:: ASSIGNMENT ::
Leaving out all pictures, transcribe exactly the lines between the line with "E72Y with target K87, N88 and R91." and the last line of the records below, both included.

════════

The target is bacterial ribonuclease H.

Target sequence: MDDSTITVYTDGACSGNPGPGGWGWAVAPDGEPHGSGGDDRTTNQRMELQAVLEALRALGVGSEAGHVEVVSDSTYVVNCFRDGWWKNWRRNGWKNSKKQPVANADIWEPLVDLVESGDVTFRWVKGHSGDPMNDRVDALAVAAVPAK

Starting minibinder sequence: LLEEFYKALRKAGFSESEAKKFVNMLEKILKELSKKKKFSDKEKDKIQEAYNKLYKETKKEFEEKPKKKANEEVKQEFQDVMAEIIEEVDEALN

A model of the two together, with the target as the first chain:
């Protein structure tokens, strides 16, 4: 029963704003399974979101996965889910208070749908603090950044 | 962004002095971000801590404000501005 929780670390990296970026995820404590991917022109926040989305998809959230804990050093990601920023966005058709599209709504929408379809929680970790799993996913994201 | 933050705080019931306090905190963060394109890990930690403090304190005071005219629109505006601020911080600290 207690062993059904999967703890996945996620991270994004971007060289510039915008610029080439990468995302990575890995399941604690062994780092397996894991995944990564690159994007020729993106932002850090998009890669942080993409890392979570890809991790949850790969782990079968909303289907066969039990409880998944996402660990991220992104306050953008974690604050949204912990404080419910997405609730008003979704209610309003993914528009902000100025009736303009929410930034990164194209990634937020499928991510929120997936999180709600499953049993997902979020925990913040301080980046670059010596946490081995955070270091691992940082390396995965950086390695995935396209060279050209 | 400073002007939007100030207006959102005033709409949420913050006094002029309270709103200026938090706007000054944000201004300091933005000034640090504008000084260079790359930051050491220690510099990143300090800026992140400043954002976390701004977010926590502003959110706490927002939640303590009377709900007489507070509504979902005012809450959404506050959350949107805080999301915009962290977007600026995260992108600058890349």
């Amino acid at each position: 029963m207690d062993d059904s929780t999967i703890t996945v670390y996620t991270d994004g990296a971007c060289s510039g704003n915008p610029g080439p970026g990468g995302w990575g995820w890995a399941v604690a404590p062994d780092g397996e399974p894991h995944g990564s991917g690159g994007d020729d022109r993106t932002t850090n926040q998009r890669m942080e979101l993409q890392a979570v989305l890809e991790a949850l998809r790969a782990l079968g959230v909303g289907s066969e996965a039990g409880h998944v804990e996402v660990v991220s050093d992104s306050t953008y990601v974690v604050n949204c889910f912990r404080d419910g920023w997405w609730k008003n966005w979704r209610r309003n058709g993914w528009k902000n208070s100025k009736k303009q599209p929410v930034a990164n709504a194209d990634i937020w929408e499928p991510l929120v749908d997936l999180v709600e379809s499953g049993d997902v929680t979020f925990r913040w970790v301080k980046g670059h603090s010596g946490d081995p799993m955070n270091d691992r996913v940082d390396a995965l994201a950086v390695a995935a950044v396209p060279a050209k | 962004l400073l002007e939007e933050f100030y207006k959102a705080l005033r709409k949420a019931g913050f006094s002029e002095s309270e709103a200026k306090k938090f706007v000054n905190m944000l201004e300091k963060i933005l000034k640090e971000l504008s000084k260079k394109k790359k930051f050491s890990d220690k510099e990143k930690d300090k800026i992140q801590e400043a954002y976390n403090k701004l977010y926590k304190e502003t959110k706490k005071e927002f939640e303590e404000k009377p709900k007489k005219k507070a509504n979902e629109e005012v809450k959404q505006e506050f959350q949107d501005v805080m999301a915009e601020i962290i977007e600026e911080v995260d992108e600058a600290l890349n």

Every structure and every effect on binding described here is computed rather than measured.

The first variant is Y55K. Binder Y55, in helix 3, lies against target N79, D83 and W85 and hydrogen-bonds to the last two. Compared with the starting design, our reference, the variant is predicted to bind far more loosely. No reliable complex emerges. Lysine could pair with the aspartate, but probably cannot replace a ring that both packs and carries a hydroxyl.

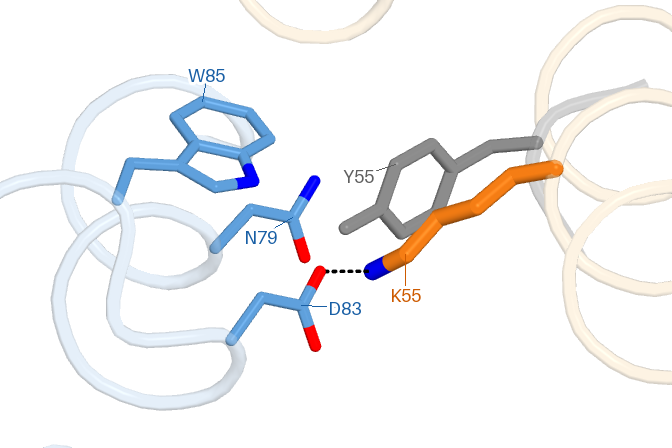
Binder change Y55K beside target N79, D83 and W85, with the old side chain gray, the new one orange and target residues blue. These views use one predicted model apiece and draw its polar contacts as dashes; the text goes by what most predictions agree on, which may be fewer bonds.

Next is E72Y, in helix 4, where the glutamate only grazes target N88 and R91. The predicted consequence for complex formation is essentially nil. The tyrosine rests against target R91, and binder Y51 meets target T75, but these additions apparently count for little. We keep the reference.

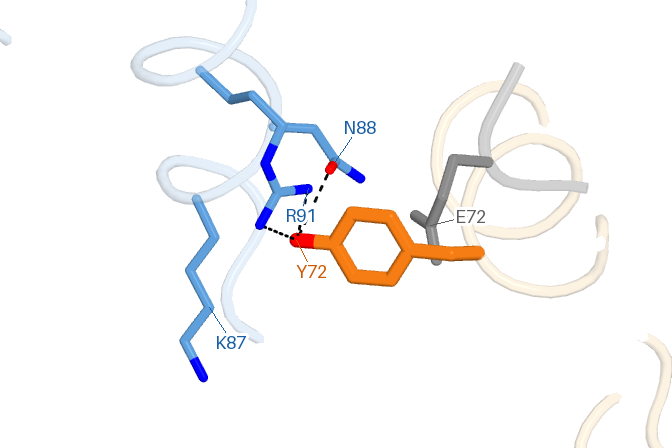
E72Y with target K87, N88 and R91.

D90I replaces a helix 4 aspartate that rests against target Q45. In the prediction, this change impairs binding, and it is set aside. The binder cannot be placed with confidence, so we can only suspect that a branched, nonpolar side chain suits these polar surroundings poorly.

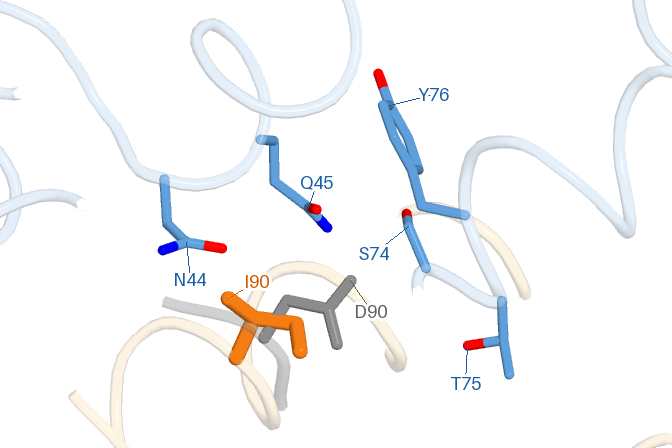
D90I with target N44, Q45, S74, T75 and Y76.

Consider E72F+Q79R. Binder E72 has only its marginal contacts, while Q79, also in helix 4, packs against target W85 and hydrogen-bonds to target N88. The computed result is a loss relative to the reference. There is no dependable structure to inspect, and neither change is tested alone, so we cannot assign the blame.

════════

:: RESPONSE AREA ::
E72Y with target K87, N88 and R91.

D90I replaces a helix 4 aspartate that rests against target Q45. In the prediction, this change impairs binding, and it is set aside. The binder cannot be placed with confidence, so we can only suspect that a branched, nonpolar side chain suits these polar surroundings poorly.

D90I with target N44, Q45, S74, T75 and Y76.

Consider E72F+Q79R. Binder E72 has only its marginal contacts, while Q79, also in helix 4, packs against target W85 and hydrogen-bonds to target N88. The computed result is a loss relative to the reference. There is no dependable structure to inspect, and neither change is tested alone, so we cannot assign the blame.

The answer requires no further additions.